Find "A: None of these" and "A: Yes, it is" in the records below. Copy the lines holding them and every line between, exactly, and no others.

─── DATA EXTRACTS

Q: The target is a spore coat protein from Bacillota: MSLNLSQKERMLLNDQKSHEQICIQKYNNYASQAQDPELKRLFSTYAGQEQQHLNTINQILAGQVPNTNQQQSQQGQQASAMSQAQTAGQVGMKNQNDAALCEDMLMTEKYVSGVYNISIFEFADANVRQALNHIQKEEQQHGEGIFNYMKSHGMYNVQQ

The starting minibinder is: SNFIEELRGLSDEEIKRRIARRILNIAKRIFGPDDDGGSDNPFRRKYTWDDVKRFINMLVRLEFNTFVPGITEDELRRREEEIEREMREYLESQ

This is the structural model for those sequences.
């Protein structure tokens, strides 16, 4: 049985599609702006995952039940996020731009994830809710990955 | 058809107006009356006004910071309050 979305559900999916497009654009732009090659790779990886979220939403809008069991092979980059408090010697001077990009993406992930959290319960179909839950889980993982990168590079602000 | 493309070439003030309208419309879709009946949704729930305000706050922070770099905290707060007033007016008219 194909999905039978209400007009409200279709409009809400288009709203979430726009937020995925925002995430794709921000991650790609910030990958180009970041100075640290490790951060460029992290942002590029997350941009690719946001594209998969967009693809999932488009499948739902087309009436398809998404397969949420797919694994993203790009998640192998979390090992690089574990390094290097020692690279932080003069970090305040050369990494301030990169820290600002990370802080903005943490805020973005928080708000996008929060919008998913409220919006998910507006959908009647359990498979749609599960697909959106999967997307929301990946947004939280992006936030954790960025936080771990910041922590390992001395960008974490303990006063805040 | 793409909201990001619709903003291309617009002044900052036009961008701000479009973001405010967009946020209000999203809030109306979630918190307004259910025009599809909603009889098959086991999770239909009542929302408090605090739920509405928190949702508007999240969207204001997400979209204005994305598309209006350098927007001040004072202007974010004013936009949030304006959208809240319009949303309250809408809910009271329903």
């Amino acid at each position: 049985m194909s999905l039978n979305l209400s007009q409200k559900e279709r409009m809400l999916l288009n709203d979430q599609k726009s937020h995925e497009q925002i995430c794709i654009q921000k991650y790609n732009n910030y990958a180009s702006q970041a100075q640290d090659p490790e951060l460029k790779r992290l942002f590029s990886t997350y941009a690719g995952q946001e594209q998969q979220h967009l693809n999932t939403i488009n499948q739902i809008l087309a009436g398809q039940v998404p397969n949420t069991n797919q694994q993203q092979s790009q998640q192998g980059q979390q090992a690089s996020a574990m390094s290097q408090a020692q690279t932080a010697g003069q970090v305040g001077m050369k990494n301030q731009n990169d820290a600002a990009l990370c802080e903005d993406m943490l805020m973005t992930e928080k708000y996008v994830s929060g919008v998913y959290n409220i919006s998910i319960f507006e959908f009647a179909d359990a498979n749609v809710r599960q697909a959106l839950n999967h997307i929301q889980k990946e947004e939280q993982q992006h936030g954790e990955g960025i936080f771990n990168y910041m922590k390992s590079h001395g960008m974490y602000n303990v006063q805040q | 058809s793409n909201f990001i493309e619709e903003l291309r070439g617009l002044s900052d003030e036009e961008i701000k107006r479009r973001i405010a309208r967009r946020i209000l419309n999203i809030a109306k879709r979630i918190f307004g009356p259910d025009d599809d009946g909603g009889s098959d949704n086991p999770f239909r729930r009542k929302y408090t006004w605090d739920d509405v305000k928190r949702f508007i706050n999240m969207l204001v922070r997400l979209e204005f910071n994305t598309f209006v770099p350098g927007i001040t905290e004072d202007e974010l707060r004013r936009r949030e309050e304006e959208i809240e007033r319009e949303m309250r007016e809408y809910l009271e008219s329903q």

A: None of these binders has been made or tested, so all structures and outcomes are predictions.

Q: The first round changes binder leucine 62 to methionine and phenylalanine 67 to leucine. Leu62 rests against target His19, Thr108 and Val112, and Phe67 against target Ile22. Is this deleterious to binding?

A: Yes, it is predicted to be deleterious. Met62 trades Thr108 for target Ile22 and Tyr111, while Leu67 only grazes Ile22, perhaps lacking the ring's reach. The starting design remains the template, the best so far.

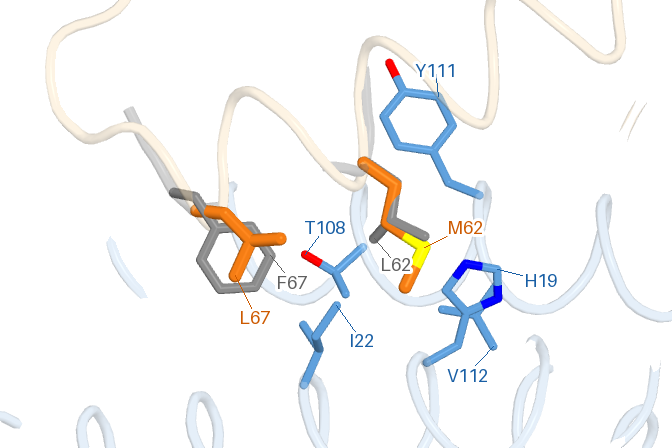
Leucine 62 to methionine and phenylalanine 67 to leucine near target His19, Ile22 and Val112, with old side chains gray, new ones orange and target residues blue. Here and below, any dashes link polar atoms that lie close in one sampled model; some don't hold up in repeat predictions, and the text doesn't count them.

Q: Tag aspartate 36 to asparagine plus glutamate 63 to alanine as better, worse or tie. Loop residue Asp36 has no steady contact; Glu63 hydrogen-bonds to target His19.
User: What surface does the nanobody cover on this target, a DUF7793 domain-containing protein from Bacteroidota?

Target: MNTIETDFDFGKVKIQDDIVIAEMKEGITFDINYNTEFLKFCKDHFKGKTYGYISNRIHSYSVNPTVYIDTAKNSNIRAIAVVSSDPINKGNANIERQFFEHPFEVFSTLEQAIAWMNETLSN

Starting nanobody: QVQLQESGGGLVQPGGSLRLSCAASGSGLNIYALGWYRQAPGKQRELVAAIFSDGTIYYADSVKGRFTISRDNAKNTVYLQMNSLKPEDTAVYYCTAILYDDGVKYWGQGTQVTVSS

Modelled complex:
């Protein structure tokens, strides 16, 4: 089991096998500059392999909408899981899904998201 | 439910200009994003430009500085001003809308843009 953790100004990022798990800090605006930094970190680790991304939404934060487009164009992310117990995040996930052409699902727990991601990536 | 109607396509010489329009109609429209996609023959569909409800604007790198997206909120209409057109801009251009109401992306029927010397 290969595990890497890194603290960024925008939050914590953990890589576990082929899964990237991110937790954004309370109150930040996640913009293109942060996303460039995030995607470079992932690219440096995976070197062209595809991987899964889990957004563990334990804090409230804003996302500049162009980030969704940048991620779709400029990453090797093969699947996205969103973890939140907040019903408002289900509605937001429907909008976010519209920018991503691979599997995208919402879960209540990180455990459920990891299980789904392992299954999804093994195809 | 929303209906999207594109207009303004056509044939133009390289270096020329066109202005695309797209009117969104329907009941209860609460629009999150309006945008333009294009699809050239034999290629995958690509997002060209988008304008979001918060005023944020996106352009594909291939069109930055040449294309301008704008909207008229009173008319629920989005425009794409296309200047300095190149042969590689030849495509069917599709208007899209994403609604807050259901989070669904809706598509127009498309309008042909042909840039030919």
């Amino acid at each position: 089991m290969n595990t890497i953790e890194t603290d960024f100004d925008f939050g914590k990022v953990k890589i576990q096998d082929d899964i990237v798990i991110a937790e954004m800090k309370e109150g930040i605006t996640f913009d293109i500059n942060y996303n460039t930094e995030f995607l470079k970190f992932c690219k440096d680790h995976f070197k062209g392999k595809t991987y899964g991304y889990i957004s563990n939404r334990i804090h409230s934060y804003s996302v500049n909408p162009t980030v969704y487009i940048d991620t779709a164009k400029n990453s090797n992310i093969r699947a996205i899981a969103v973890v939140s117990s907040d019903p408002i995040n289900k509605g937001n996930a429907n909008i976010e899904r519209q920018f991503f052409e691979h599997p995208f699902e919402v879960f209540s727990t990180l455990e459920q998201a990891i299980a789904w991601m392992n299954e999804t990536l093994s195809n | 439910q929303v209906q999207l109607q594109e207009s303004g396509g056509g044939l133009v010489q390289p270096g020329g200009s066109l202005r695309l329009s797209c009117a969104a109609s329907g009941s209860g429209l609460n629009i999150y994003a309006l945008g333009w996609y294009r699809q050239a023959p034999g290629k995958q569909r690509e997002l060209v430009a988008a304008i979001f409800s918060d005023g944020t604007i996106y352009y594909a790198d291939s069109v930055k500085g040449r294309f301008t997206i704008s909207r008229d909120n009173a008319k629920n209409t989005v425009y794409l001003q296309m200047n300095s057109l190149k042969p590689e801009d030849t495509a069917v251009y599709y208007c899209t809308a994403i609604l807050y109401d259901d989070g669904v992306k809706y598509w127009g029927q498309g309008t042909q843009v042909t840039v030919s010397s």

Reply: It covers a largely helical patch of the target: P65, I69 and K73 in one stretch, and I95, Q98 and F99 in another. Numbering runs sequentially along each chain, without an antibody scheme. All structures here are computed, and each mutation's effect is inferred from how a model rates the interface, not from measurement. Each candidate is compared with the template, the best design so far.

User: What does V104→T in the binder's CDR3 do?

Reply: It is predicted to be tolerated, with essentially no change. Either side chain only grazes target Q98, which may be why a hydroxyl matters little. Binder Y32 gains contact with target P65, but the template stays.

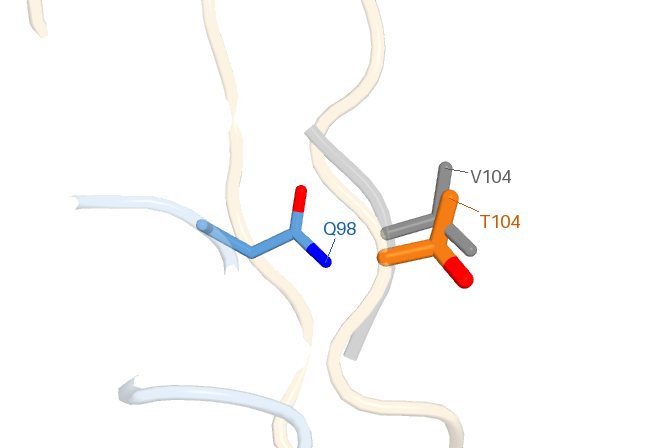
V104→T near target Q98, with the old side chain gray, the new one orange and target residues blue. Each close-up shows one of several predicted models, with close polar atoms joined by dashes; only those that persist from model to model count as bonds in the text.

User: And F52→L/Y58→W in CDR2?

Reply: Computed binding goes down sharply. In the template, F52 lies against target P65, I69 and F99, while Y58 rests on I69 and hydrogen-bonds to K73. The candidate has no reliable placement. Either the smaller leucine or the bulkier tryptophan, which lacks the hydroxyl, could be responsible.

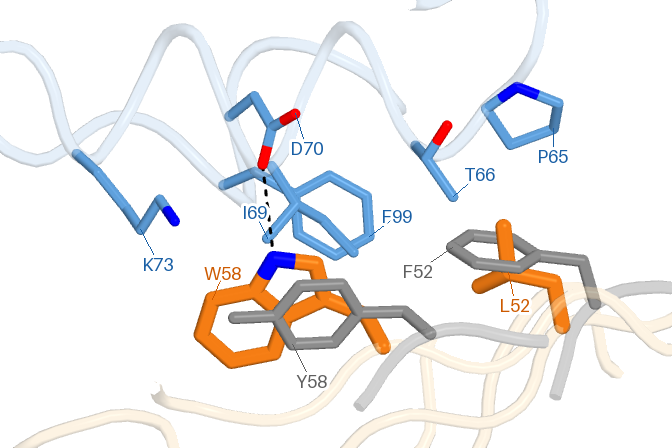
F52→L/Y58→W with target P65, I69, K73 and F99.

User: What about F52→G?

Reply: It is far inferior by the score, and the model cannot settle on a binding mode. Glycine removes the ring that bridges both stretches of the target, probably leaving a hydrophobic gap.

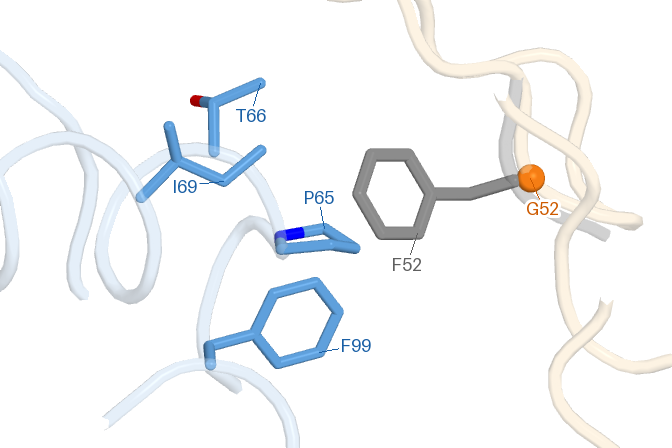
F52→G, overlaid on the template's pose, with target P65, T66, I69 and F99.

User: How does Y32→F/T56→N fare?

──────

● SOLUTION:
A: None of these binders has been made or tested, so all structures and outcomes are predictions.

Q: The first round changes binder leucine 62 to methionine and phenylalanine 67 to leucine. Leu62 rests against target His19, Thr108 and Val112, and Phe67 against target Ile22. Is this deleterious to binding?

A: Yes, it is predicted to be deleterious. Met62 trades Thr108 for target Ile22 and Tyr111, while Leu67 only grazes Ile22, perhaps lacking the ring's reach. The starting design remains the template, the best so far.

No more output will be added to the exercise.